В половине седьмого Пия перенесла сон на неопределенное время. Она приняла душ, переоделась, покормила животных и уехала из дома.
Она ехала сквозь беспросветное утро и размышляла, какие совершила ошибки, которые могли бы стоить Кристофу жизни. Провинности, допущенные Ренатой Роледер, Патриком Шварцером и Беттиной Каспар-Гессе, не были тяжкими уголовными преступлениями, а скорее малозначительными человеческими проступками, давно забытыми и вытесненными из памяти. Но принятые ими тогда решения так глубоко ранили другого человека, что превратились в бумеранг, который самым суровым образом наказал их десять лет спустя.
Через дорогу перебежала лиса. Зеленые глаза призрачно вспыхнули в свете фар и исчезли в темноте.
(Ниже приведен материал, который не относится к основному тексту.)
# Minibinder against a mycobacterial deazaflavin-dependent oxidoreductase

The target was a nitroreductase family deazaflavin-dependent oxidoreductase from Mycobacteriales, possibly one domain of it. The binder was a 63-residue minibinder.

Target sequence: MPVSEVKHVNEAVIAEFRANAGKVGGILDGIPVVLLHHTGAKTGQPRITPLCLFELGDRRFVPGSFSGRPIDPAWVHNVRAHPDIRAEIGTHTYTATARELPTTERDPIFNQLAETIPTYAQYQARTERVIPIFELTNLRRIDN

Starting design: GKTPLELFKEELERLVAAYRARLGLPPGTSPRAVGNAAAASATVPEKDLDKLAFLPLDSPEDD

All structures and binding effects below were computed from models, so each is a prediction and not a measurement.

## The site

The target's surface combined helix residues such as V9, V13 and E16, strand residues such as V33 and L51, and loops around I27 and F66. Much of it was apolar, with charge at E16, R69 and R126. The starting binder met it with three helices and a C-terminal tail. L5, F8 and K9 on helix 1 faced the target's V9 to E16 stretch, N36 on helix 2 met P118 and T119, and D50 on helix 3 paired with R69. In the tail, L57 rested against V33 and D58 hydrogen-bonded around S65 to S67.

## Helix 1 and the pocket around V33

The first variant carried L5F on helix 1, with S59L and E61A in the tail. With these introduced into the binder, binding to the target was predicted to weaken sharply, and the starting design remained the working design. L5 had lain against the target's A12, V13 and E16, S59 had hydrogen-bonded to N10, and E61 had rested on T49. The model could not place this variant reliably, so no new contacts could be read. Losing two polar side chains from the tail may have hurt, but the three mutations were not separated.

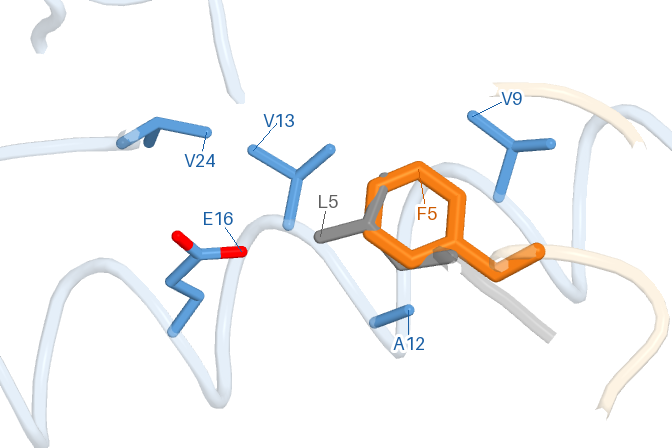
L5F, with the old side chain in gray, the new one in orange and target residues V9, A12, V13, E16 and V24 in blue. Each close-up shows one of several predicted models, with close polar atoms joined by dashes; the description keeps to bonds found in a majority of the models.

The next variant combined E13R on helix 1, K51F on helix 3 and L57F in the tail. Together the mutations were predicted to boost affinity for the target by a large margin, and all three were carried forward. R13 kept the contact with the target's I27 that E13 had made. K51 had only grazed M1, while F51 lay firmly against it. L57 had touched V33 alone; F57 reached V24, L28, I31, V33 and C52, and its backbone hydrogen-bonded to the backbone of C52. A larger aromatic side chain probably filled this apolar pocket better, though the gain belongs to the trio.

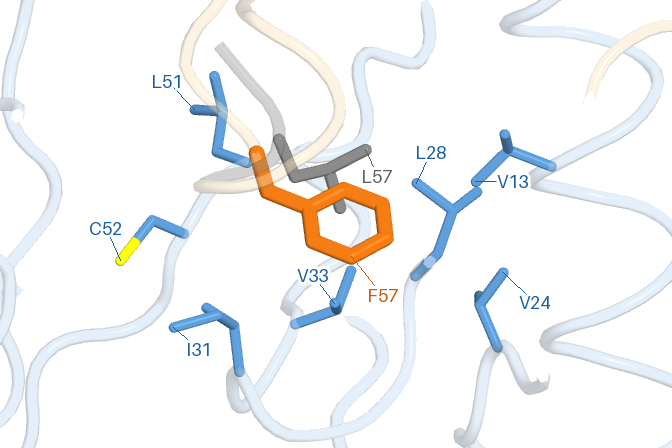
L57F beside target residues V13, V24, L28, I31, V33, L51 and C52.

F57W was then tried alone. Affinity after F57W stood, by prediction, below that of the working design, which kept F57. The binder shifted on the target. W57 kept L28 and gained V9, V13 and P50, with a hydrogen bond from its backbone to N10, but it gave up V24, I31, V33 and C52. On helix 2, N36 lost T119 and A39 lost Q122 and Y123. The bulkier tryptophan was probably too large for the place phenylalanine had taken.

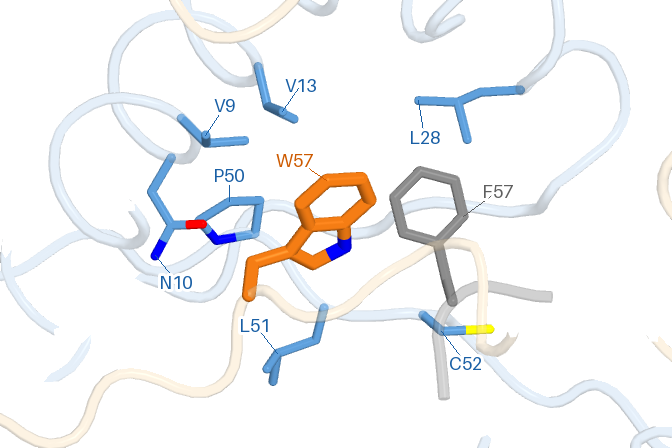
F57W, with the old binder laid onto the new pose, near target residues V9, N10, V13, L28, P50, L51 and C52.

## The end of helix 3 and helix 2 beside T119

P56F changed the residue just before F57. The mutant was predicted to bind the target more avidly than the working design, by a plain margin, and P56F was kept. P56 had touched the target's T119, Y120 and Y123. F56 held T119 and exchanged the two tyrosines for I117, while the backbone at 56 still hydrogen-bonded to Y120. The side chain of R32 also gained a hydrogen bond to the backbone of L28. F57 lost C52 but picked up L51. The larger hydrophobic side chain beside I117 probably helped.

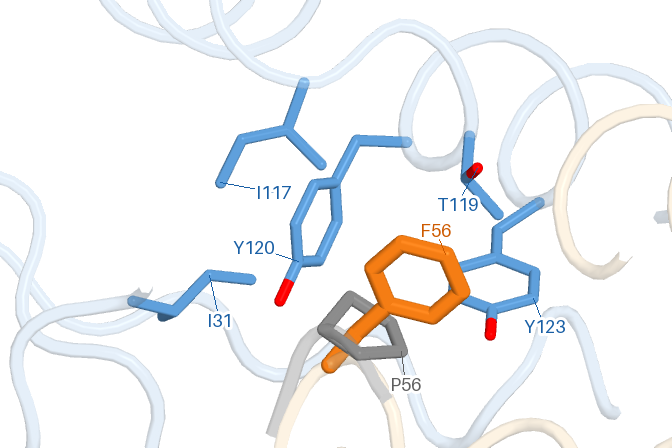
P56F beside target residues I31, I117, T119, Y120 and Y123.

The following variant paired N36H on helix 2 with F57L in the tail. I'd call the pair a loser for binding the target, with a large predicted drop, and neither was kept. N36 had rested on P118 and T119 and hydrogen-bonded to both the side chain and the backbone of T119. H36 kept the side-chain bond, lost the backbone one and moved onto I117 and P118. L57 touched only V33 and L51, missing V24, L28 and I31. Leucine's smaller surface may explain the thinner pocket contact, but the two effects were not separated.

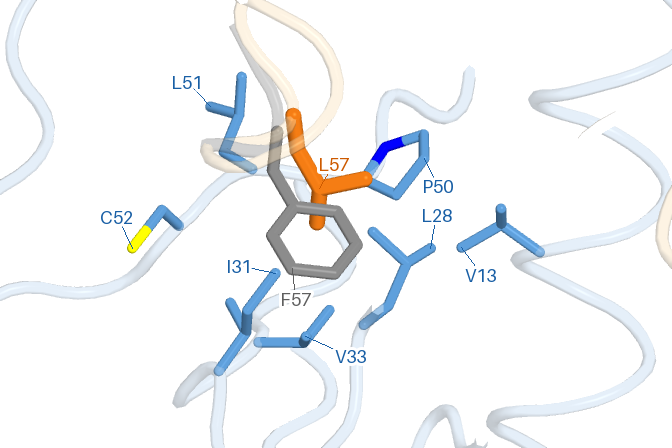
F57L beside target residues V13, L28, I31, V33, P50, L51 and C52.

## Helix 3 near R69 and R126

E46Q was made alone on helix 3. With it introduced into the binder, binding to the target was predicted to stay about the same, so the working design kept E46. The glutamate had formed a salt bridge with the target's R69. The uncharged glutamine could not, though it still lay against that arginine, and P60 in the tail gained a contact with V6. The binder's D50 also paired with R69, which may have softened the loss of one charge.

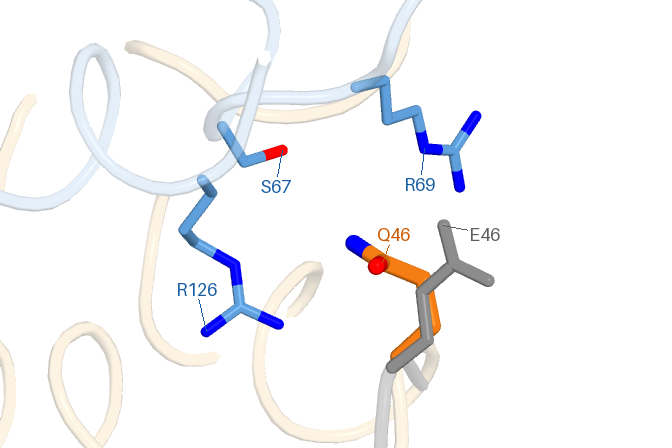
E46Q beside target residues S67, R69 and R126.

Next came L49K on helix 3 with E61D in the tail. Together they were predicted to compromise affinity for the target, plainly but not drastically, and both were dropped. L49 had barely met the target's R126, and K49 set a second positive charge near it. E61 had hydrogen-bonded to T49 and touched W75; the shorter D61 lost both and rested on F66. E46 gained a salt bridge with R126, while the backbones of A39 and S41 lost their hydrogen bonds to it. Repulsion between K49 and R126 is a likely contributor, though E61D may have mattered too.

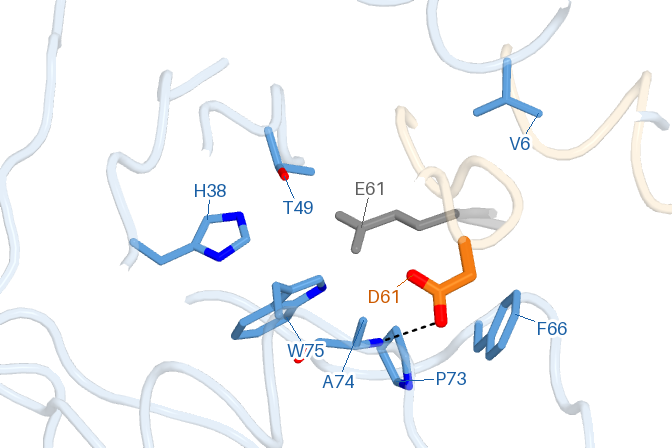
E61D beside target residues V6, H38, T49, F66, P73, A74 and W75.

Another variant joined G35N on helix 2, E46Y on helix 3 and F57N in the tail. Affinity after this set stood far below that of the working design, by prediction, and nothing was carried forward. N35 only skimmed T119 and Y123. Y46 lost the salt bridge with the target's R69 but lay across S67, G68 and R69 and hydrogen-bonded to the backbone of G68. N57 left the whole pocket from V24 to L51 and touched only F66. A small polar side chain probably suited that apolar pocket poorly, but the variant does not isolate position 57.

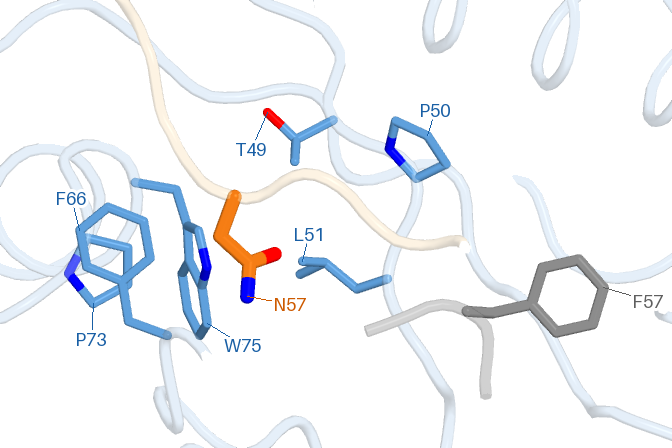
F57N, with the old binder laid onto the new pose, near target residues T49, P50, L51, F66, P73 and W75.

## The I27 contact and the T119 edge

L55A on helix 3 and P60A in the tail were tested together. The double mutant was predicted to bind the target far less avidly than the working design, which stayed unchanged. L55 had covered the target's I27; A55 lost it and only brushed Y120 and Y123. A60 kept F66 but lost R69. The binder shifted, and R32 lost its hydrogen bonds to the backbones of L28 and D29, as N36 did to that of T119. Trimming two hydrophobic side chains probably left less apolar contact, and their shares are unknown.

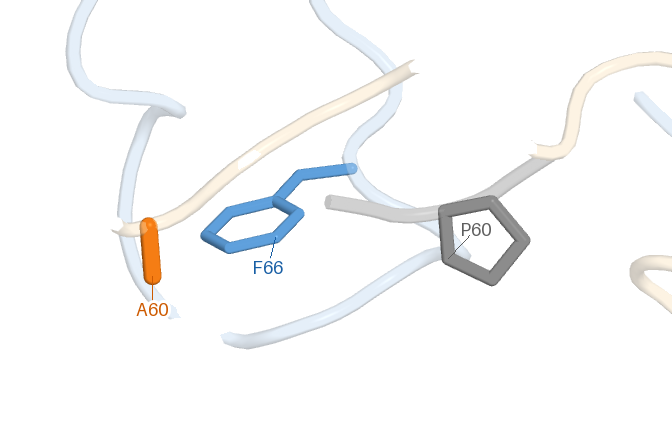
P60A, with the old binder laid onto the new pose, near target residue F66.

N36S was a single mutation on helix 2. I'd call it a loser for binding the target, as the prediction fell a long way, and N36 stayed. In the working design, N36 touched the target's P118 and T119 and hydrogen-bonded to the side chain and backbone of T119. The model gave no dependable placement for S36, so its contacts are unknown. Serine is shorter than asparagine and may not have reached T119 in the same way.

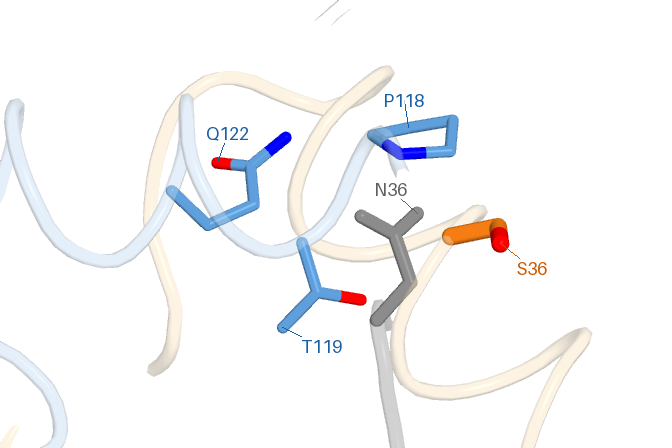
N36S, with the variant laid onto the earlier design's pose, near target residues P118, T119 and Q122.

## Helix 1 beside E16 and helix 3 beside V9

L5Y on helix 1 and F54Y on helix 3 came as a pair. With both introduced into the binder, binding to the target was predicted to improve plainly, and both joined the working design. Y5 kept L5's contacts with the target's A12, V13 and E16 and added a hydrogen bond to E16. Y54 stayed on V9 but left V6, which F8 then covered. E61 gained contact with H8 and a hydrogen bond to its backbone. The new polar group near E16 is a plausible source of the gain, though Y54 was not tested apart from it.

У каждого в жизни случаются эпизоды, когда вызываешь в ком-то разочарование и печаль, причиняешь кому-то боль и становишься причиной неподдельных страданий. Практически для каждой формы поведения, которая наносит вред другому, существуют правила компенсации, а именно – Уголовный кодекс. Времена архаичного самосуда прошли, и даже если многие считают, что к ним несправедливо применили закон, они, как правило, не хватаются за оружие, чтобы отомстить. Но снайпер делал именно это. Он не верил в правосудие и закон. Он придерживался библейского принципа: жизнь за жизнь, око за око, зуб за зуб, руку за руку, клеймо за клеймо, кровь за кровь, и чинил свое правосудие. О чем думал он, совершая преступления? Самое дорогое тебе за дорогое мне?